When you think of breathwork, your mind likely goes to yoga. That’s the case for most people. Breathwork is automatically associated with yoga because it is what yogis use in order to really get deep into their practice and connect their body with their mind.
But did you know that breathwork can play major roles in your life outside of your yoga class? Breathwork has been scientifically proven to help with stress, anxiety, therapy, and self-healing. The pros of breathwork are endless, and there are no cons in sight.
What we really love about breathwork is that you can do it anywhere, at any time. You don’t need any tools or equipment. Just your body and your mind.
If you are new to breathwork, we are here to guide you through some of the basics. Because the sooner you adopt this practice into your life, the sooner you will start to feel a whole lot better.

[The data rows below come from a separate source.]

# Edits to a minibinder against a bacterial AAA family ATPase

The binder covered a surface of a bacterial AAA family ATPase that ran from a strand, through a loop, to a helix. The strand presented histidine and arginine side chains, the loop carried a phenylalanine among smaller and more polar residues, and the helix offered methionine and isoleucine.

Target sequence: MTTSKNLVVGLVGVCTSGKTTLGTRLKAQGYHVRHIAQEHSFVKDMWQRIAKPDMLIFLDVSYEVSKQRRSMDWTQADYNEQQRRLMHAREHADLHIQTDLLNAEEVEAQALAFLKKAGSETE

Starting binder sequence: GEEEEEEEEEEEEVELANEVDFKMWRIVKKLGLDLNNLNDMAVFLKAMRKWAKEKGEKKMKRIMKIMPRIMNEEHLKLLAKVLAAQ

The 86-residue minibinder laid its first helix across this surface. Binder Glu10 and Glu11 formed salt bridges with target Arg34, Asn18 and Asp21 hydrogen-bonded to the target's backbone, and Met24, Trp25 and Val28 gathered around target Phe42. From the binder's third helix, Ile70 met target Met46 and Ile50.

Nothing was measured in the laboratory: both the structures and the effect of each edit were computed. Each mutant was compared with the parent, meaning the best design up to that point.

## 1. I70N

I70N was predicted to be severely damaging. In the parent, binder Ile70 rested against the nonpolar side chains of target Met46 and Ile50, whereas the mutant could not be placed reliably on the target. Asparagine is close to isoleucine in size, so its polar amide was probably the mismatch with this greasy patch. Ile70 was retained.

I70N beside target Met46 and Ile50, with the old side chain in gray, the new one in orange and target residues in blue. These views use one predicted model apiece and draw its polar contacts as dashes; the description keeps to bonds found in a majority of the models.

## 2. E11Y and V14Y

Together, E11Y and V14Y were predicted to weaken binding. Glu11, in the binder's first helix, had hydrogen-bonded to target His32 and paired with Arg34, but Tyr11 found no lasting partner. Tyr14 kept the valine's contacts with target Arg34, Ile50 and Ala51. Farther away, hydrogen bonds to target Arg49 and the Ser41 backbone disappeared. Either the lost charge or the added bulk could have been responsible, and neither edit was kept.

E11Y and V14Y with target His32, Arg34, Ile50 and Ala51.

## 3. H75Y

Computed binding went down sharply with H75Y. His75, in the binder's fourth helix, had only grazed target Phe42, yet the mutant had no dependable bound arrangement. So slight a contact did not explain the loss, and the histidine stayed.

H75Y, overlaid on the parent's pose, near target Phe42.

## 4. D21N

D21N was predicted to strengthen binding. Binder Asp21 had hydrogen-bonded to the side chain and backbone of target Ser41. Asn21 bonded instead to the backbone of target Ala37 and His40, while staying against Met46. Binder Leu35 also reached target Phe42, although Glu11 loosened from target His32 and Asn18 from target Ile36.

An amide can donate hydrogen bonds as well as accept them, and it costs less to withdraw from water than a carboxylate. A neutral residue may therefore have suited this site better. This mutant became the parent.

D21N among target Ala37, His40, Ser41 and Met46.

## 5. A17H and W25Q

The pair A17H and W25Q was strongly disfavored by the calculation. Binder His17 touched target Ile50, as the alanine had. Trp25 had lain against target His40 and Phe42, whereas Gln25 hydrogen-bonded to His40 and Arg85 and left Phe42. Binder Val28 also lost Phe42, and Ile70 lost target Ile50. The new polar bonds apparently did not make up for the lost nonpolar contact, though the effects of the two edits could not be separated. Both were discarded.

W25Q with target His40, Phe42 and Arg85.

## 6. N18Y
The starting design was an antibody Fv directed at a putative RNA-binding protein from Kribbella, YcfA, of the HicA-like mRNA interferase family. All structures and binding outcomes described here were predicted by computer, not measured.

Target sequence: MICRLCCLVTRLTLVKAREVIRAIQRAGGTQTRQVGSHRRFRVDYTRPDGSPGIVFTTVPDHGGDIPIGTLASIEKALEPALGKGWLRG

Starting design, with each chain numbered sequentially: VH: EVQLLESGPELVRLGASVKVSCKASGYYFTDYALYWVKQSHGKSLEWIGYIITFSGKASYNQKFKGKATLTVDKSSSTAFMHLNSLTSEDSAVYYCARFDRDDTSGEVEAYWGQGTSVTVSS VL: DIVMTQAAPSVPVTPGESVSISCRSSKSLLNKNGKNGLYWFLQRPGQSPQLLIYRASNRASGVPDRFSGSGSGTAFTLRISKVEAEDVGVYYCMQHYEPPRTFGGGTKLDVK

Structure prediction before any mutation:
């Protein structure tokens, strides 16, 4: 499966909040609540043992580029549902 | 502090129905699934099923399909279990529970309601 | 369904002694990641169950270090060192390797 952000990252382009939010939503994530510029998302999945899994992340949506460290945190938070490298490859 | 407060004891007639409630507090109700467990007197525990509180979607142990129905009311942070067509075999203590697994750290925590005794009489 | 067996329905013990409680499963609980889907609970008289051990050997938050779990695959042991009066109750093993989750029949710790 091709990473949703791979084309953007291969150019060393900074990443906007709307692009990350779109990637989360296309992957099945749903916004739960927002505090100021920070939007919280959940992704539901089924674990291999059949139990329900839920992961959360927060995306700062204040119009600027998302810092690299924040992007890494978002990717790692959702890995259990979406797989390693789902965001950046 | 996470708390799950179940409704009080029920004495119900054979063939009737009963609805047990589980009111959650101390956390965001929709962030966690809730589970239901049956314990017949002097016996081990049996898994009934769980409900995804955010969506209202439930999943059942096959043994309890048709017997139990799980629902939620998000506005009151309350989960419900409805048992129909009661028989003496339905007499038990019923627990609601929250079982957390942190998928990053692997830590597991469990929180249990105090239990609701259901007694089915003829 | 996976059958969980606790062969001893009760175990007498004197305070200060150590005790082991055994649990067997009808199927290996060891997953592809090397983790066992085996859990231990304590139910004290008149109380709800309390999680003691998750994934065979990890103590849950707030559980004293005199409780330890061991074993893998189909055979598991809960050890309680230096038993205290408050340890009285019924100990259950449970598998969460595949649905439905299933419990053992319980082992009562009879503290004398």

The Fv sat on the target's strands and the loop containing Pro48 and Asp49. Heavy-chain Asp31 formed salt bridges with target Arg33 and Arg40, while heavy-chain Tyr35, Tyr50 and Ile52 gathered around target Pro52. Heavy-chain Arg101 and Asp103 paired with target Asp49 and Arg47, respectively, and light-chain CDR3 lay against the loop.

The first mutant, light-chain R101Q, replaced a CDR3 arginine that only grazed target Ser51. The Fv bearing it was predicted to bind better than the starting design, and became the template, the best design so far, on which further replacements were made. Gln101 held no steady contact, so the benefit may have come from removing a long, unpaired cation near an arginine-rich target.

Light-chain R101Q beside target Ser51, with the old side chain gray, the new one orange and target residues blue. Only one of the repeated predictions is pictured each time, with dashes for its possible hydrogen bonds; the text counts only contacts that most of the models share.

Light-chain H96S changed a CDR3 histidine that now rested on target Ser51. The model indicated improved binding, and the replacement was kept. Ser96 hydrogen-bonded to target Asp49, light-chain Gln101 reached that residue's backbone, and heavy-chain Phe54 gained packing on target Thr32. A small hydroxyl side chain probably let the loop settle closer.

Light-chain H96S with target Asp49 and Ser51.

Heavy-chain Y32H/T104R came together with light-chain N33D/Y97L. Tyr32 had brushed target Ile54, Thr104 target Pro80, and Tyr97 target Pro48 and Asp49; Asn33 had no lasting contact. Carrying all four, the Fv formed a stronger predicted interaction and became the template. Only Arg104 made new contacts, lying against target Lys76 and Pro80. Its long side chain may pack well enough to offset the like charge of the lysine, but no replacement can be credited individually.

Why breathwork is good for your body.
You may not have stopped to think about what happens when you breathe, so let’s take a moment to do that. Breathing involves your entire body. Your chest, your stomach, your back, and your brain are all working together when you breathe.
When you breathe deeply (as one does in breathwork), you active your parasympathetic nervous system. This causes your heart rate to slow down, causes you to relax and helps to lower your blood pressure. This is why you feel a wave of calm come over you when you are stressed and take a few moments to breathe.
Deep breathing is a great way to reverse the way your body handles breathing when it is in stress mode. When stressed, your body speeds your breathing up and increases your blood pressure as it puts you into fight or flight mode. This mode is essential in matters of life and death, but when it comes to daily stress, this fight or flight mode does not need to be activated. And breathing is the best way to calm it down.
Why breathwork is good for your mind.
We don’t just think that breathwork helps with issues such as depression and anxiety – there is scientific evidence that it does. A study done showed that breathwork helped ease severe depression in a group of people who were not having luck with antidepressants. In addition to that, because breathwork slows down your breathing, it can help battle anxiety.
In addition to that, breathwork can help you get deeper, beneath the surface where you may be able to unearth in your body and mind emotions, traumas, and more. This opening up of these internal issues can help you to work through them and rid of them completely.
Intro to breathwork.
Anyone can master breathwork. It just takes practice. And there is no better time to start on that practice than now!
Here’s how to do it.
- Inhale through your nose for 5 seconds
- Exhale through your mouth for 5 seconds
- Repeat this cycle for at least 2 minutes, but go for longer if you can
The longer you practice your breathwork, the more you will be able to slow your inhale and exhale and make them last even longer.